Robert Horton is a Scarecrow board member and a longtime film critic. This series of "critic's notes" is chance to highlight worthy films playing locally and connect them to the riches of Scarecrow's collection.

Two titles from the recently concluded Seattle International Film Festival, quickly considered.\
I Love Boosters
Writing about Boots Riley's 2018 film Sorry to Bother You, I said it "manages to have at least one daft thing going on every three minutes or so." That rhythm pales in comparison to I Love Boosters, which erupts even more frequently with zany ideas that run the gamut from MTV to Jacques Tati, a nonsensical approach to reality that isn't so much dadaism as doodad-ism. There is no question about Riley's imagination, although one could argue that stretched into 105 minutes, the nonstop gaggery begins to wear one down a little.
I could describe the story, although it would take me a while to sort that out, but it's better to go into the movie cold anyway. A group of Oakland women (Keke Palmer, Naomi Ackie, Taylour Paige) are in the garment trade (they steal clothes and re-sell them), a famous designer (Demi Moore) becomes their nemesis, and a woman from a Chinese sweatshop (Poppy Liu) joins them, in ways that should not be blurted out here. The movie also has LaKeith Stanfield, whose close-ups throb with his character's sheer vibe-ness, and Don Cheadle, who seems to be enjoying himself. And a raft of other people.
I Love Boosters may spark the same kinds of debates that Riley's previous film did: Do the film's excursions into fantasy and magic detract from its ideological thrust? Is that ideological thrust so blunt it tilts the movie away from its fun? Is the whole thing just a big mess? The film embraces nuttiness to such an extent that the fineness of these questions becomes not especially relevant. What matters is that Riley has, for one key location, created a skyscraper that tilts at an alarming angle, and then takes us inside to visit the fashion magnate's apartment, which has floors so steep the inhabitants must lean and crawl and grasp at handholds. It is a great idea, and does not stop being funny.
Silent Friend
The notion of a movie with the evocative title Silent Friend, which focuses on a tree located in the courtyard of a German university, is somehow better than the actual film that results from this. At least, this is true of the movie I began conjuring up when I heard about Silent Friend. I admit I imagined something about the beauty and implacability of trees, and of the kinds of things that could happen around one of them; by the time Ildikó Enyedi's film was revealing the boundaries of its three stories, I had a sense that this movie was going to remain earthbound—and not bound to the earth in the way of trees, either.

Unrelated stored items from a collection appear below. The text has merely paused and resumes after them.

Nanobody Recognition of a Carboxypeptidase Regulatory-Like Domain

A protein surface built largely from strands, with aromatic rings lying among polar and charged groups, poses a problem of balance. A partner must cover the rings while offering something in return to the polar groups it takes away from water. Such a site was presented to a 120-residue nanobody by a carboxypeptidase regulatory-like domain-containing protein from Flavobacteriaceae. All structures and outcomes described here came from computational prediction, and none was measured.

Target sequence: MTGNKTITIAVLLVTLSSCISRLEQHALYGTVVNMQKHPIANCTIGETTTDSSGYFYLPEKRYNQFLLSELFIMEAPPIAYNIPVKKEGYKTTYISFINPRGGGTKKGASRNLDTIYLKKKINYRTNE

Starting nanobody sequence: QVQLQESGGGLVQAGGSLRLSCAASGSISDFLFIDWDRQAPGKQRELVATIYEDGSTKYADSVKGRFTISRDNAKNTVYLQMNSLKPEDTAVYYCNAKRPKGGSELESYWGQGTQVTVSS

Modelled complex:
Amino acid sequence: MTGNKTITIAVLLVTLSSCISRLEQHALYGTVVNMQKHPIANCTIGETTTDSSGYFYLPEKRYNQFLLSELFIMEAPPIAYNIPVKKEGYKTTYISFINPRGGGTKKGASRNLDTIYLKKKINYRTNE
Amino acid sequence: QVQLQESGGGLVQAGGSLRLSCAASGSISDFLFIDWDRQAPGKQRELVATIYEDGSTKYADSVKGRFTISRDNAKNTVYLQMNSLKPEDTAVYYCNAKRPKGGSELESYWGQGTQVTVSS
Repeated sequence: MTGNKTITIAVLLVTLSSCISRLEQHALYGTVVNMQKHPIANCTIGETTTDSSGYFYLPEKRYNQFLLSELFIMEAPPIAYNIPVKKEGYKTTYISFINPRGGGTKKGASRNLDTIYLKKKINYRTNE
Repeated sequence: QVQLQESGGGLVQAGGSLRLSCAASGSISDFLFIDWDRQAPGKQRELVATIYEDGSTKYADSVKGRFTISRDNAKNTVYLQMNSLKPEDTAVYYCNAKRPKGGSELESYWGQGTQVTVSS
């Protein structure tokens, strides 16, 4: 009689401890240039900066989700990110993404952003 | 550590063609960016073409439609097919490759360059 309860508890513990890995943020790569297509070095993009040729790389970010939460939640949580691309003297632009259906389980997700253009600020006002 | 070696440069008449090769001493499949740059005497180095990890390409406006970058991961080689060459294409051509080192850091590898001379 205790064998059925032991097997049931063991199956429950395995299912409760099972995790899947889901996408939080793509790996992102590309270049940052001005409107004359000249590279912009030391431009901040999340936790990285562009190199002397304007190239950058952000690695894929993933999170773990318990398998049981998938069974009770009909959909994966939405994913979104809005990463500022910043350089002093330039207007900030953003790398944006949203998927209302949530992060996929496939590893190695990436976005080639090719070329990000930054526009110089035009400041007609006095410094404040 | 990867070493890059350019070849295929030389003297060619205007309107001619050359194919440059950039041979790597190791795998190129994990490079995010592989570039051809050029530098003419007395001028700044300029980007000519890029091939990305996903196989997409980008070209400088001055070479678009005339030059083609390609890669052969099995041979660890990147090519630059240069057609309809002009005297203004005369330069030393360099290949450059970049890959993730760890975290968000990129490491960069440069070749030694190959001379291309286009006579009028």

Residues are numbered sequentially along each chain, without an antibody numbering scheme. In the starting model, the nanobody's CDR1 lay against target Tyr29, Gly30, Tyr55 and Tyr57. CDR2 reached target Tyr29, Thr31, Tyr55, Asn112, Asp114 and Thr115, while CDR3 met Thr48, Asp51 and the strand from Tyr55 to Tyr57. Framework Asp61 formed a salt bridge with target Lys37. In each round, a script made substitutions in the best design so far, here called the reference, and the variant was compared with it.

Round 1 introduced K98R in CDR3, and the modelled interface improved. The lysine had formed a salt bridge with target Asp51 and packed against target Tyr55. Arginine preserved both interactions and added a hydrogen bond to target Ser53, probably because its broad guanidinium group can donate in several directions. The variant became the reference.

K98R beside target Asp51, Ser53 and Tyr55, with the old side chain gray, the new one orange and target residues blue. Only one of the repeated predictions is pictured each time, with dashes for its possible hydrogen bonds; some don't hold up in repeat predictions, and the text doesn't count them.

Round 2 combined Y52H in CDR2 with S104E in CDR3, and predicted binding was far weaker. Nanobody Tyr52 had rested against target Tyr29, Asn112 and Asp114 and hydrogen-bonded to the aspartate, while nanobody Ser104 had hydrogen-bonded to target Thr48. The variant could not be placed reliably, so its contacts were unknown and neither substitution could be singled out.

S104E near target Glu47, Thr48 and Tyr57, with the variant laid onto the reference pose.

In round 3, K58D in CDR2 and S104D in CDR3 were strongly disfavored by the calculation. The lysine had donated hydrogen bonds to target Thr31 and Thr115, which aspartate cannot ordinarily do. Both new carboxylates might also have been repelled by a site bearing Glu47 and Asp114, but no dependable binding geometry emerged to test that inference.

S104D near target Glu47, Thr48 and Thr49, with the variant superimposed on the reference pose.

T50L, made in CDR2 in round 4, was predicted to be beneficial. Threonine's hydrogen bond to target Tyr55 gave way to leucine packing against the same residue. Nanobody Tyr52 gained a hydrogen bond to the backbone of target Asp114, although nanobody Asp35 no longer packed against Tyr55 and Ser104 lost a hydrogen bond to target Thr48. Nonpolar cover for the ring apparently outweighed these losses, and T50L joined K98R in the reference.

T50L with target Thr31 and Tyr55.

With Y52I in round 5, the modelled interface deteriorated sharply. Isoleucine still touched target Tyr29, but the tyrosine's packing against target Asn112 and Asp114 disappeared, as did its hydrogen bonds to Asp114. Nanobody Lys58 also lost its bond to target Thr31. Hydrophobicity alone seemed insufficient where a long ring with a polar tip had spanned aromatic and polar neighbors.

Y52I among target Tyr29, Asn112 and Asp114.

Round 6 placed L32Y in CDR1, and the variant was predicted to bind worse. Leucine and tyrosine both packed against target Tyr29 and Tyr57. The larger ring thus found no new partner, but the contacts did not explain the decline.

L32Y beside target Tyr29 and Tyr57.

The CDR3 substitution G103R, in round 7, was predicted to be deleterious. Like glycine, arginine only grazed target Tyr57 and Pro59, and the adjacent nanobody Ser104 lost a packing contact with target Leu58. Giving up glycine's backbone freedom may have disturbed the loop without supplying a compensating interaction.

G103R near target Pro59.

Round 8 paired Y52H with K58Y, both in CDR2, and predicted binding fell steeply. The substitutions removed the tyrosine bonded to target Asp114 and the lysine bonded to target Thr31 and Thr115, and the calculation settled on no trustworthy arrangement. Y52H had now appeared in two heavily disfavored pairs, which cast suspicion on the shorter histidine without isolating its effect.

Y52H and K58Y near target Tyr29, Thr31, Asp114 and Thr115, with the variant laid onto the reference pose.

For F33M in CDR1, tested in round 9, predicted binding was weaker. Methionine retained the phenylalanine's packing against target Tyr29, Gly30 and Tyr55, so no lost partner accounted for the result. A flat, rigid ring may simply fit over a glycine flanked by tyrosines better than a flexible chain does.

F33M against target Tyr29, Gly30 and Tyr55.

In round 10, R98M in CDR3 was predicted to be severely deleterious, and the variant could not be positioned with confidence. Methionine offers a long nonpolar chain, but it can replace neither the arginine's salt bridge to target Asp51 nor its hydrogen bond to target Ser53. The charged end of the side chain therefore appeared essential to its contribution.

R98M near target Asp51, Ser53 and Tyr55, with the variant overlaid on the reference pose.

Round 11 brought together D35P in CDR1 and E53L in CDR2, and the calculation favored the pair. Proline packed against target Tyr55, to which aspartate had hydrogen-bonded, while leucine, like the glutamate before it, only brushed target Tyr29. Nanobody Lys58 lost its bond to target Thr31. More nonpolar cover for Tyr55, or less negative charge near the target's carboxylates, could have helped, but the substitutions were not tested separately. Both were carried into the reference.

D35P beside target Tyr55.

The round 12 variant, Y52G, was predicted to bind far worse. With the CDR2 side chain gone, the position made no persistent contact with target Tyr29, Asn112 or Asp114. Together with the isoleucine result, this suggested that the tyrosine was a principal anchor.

Silent Friend aims at lofty, often fanciful targets. But one problem is that its stories are uneven in their interest, and uneven in the time we spend with each one. During COVID, a researcher (Tony Leung Chiu-Wai) is stranded in Hamburg when the pandemic hits, and as he idles he dreams up various means of "reading" the tree. Another story, set in 1908 and shot in black and white, tracks a woman (Luna Wedler) defiantly applies to become the college's first female science student, and succeeds. The other story, the most dramatically malnourished, is set in 1972 and gorgeously shot on film; its young people are absorbed by a very curious botanical experiment and, to some extent, by each other.
This movie is going to find an audience; it means well, and is made well. There is something rather precious about it all that rubs me the wrong way, which, strangely enough, is about all I can remember about Enyedi's My Twentieth Century (1989), which a lot of people liked, too. This particular gingko tree should be interesting for the way it illuminates the more transitory humans who come into its proximity from time to time, but they remain underwhelming by comparison.